As worldwide economic participation broadens and deepens, are large companies (more than small companies) becoming internationally owned and therefore priced? In other words, are large companies subject to a worldwide equity risk premium while small companies remain moored to local risk premiums? In his paper entitled “Financial Integration and the Price of World Covariance Risk: Large vs. Small-cap Stocks” (forthcoming in the Journal of International Money and Finance), Wei Huang investigates whether global pricing is peculiar to large-capitalization stocks. Using three size-based stock portfolios for nine developed countries (Australia, Netherlands, Canada, France, Germany, Italy, Japan, U.K. and U.S.) over the period 1980-2004, he concludes that:

  • Nearly all (hardly any) of the foreign companies cross-listed in the U.S. are in the top (bottom) 20% by size in their home markets.
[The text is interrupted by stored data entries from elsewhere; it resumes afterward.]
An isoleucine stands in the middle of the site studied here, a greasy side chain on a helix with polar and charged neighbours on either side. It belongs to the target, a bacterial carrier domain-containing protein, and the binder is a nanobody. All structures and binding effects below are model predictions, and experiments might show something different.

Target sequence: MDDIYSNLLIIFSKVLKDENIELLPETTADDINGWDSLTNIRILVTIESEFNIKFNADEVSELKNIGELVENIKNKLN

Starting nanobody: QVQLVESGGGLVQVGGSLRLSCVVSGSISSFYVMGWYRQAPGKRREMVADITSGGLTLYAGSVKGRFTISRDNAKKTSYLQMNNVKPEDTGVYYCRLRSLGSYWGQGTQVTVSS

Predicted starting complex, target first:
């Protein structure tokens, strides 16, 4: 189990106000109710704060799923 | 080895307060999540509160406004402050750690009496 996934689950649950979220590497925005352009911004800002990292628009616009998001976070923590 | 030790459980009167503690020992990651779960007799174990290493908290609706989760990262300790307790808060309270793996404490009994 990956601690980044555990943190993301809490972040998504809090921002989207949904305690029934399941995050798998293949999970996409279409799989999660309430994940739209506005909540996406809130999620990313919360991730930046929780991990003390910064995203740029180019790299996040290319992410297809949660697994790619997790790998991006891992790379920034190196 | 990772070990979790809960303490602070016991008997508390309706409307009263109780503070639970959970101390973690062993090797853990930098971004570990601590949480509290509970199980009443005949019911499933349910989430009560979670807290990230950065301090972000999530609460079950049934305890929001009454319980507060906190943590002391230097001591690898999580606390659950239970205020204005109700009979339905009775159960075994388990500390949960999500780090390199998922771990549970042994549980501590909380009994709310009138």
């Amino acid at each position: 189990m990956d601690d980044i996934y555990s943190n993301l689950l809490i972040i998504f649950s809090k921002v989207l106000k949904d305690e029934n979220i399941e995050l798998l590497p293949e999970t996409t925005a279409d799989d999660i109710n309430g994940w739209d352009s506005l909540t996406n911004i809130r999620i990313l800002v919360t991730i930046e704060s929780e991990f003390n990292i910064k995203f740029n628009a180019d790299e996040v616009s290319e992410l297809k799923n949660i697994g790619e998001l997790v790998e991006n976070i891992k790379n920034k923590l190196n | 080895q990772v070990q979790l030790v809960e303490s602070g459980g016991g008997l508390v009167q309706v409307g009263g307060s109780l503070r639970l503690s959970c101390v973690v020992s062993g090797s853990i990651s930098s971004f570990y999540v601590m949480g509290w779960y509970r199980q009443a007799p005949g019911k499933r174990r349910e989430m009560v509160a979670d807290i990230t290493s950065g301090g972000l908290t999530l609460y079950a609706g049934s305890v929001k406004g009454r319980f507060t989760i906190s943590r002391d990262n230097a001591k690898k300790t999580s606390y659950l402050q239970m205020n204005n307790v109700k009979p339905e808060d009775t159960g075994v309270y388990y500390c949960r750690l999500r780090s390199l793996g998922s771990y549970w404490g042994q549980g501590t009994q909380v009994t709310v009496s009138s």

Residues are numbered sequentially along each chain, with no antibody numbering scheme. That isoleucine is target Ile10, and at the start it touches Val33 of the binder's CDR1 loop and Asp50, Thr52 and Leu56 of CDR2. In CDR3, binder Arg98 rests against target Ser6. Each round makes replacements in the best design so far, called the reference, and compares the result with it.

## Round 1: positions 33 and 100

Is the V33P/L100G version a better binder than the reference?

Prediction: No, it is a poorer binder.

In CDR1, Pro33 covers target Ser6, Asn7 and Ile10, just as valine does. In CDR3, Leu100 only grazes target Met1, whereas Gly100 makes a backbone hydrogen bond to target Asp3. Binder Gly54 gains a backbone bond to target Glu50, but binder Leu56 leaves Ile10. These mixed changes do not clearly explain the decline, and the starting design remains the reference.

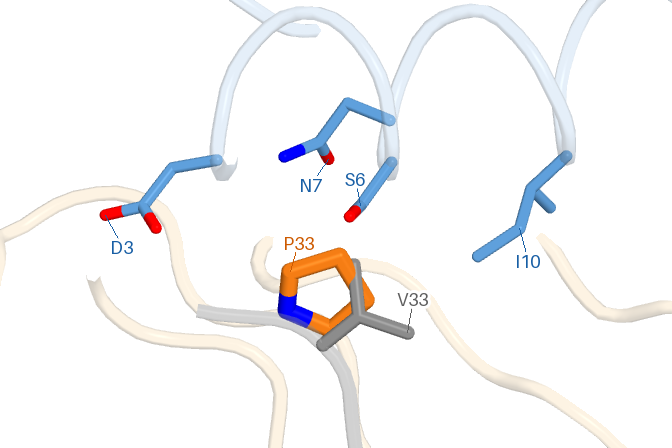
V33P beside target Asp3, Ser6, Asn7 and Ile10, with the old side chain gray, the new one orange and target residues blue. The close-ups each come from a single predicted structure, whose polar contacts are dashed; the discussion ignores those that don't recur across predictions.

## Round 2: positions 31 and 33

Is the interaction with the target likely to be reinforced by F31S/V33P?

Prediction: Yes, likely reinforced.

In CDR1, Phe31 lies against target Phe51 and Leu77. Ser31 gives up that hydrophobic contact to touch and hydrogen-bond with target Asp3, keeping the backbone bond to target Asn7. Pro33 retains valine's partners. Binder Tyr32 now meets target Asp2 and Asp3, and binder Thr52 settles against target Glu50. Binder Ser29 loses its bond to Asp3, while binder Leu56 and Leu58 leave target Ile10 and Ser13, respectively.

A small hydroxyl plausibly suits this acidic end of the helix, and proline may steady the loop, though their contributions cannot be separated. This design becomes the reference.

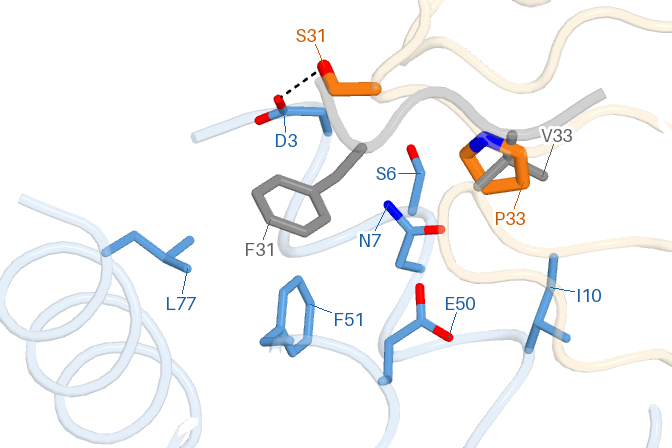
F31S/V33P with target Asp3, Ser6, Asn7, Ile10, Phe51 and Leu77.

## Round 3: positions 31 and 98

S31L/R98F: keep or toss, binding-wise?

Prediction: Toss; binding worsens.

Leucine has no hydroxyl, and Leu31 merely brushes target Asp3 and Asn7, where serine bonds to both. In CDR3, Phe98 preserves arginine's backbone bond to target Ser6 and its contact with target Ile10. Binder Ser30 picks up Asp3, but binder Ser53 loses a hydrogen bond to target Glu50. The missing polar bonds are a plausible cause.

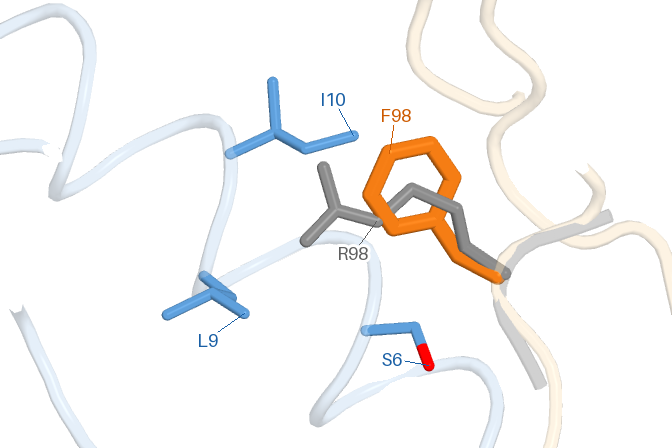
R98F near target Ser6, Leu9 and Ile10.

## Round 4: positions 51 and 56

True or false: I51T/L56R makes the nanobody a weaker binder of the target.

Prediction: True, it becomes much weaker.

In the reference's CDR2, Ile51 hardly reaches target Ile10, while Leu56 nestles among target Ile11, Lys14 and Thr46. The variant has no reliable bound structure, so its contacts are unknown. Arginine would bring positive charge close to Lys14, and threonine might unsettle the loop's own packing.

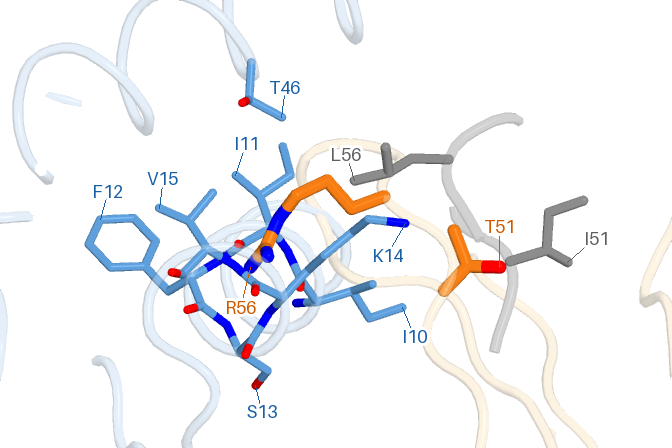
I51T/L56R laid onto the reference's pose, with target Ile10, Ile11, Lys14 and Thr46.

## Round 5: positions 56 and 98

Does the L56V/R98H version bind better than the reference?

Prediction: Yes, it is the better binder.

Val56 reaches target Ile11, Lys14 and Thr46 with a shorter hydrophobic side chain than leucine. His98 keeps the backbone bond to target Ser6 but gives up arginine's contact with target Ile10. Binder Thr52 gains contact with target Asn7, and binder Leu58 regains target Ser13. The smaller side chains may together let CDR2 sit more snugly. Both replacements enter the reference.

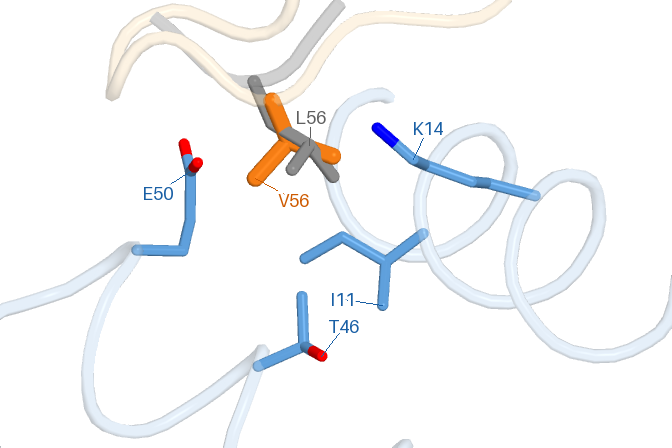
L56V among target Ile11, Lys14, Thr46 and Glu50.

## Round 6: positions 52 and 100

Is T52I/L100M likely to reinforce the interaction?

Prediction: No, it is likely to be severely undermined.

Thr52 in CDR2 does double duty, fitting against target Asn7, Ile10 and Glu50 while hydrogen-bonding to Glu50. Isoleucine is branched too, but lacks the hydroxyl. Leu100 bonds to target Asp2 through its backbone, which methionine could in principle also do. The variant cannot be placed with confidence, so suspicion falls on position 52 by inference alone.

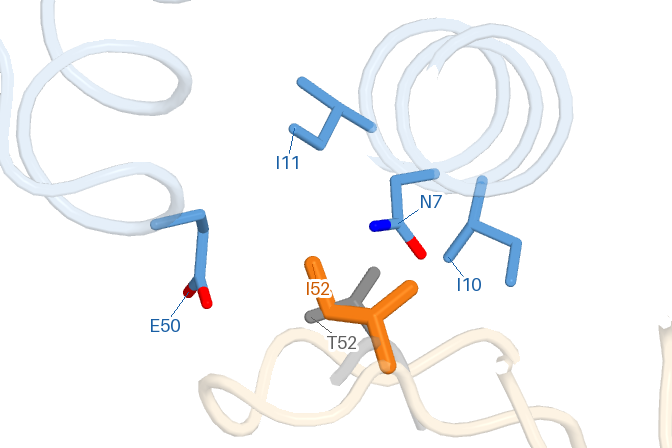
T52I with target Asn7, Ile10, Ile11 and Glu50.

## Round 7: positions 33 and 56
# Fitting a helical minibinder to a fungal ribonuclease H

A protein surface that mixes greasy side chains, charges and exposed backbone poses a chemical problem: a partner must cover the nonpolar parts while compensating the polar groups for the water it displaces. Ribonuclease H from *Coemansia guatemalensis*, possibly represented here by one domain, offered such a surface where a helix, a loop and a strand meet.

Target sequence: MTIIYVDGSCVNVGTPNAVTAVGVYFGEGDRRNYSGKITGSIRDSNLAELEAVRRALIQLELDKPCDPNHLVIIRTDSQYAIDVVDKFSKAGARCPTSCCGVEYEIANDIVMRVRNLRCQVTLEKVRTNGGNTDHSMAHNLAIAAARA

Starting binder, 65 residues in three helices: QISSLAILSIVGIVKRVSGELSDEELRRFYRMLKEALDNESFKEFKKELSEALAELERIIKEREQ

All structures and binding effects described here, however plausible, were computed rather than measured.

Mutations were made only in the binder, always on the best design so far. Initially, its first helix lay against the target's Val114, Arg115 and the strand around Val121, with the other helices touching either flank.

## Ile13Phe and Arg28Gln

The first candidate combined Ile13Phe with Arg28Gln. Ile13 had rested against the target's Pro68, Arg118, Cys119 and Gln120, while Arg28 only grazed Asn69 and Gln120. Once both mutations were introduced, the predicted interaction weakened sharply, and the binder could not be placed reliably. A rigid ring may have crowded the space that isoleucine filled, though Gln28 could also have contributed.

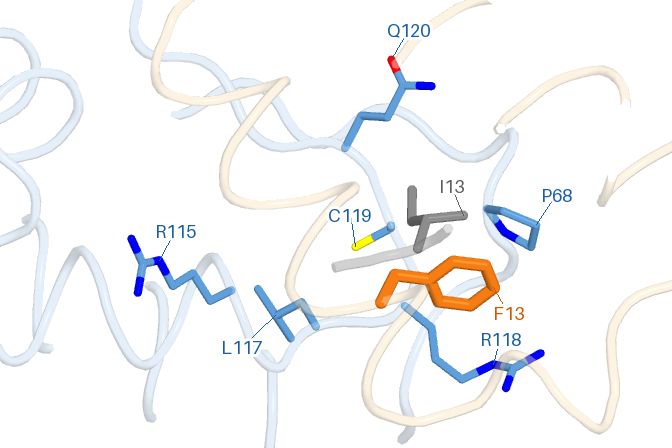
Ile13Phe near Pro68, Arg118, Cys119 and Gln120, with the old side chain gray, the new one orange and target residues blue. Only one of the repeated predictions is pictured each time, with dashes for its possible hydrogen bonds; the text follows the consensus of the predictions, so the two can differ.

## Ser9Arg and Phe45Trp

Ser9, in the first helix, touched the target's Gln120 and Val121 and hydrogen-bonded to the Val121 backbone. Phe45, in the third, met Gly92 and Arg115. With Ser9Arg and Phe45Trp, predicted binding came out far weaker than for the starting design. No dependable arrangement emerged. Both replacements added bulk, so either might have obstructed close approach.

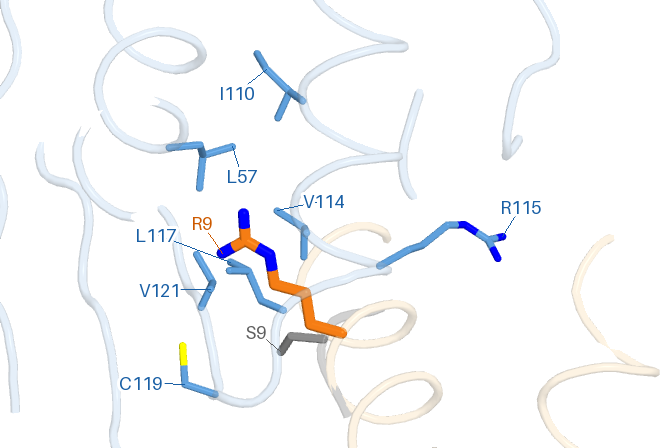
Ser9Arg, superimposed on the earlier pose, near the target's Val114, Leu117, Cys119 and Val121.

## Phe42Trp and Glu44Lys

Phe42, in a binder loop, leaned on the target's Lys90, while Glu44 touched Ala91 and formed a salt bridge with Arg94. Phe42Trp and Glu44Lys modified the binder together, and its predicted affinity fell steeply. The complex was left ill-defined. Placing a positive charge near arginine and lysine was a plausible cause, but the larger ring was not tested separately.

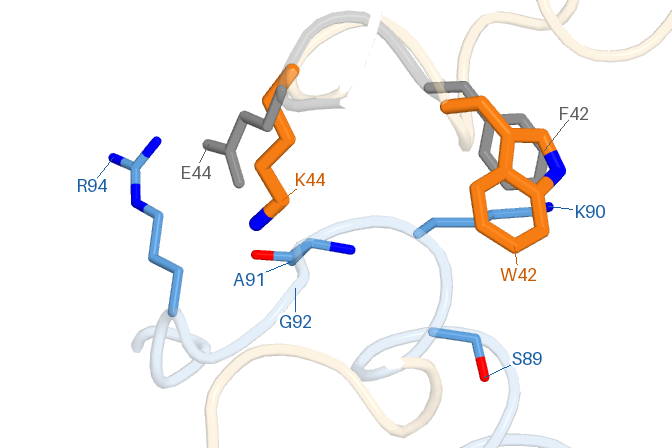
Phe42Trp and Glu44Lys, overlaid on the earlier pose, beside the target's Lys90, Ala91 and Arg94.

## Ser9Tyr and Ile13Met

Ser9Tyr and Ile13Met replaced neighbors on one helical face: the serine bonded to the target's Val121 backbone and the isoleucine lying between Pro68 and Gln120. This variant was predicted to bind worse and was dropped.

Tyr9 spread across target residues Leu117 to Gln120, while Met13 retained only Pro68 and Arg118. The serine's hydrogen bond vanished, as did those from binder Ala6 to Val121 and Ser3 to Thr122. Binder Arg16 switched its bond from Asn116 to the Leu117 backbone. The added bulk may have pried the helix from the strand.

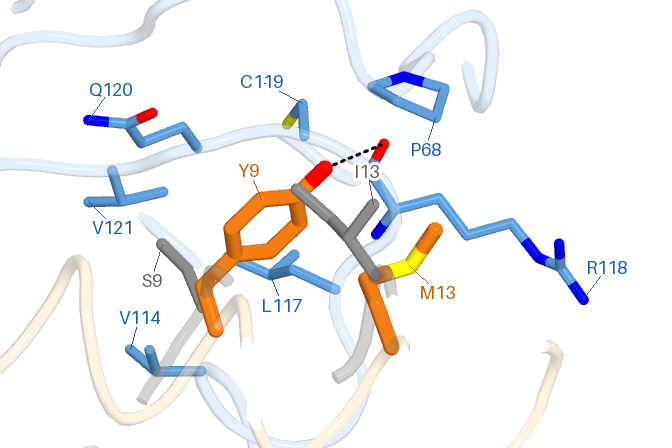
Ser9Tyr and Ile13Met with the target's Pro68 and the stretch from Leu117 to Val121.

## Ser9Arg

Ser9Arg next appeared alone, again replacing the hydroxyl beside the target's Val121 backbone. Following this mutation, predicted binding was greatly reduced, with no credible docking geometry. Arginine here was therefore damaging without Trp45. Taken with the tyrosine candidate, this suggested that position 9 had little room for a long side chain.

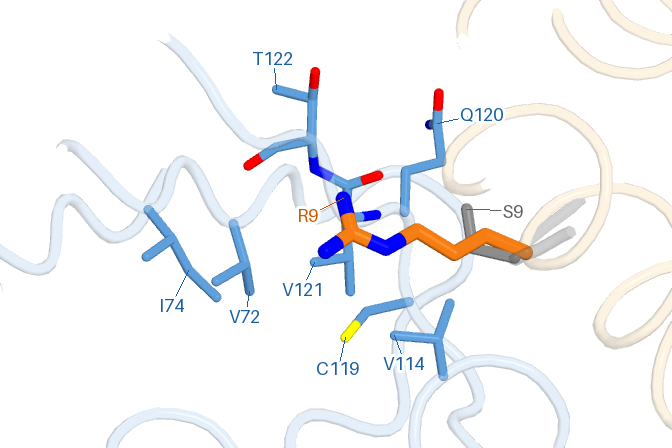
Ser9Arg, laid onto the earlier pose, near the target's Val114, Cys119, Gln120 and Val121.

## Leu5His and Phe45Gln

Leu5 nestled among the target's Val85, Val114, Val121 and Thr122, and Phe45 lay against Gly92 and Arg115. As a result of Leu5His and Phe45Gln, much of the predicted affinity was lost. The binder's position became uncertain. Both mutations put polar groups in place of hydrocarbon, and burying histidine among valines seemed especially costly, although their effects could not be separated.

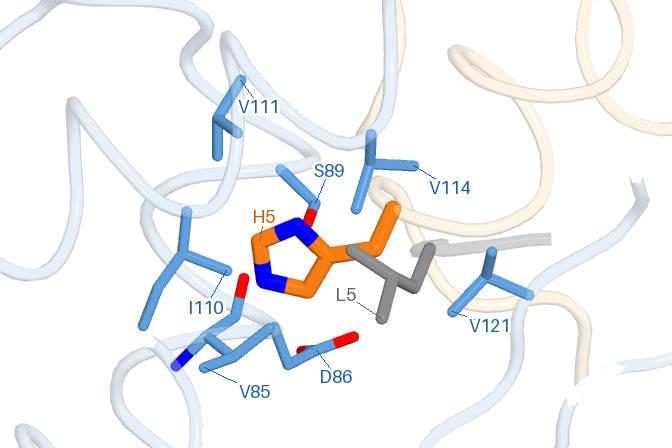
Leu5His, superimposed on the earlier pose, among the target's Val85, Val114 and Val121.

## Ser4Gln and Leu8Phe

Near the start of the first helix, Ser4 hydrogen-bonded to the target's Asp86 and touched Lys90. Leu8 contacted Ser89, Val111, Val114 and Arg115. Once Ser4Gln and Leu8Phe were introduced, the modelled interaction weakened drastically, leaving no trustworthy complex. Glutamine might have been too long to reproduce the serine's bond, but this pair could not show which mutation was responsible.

  • Large-capitalization stocks show significantly greater comovement across countries than do small-capitalization stocks. The average correlations between the large-cap / mid-cap / small-cap portfolio returns and the world market portfolio return are 67% / 50% / 36%, respectively.
  • Global financial integration increased in recent years primarily for large-capitalization stocks. In other words, investors are increasingly pricing large-capitalization stocks, but not small-capitalization stocks, globally.
  • The diversification benefits of small-capitalization foreign stocks are therefore greater than those of large-capitalization foreign stocks.
  • The behavior of small-capitalization stocks worldwide is more predictable, based on fundamentals, than that of large-capitalization stocks. This greater predictability derives from a (one-way) lead-lag relationship between large-capitalization and small-capitalization stocks and from the stronger calendar effects for the small-capitalization stocks.

In summary, investors in large capitalization stocks are likely accepting a worldwide equity premium. Local (and identifiable) pockets of reward-for-risk involve small capitalization stocks.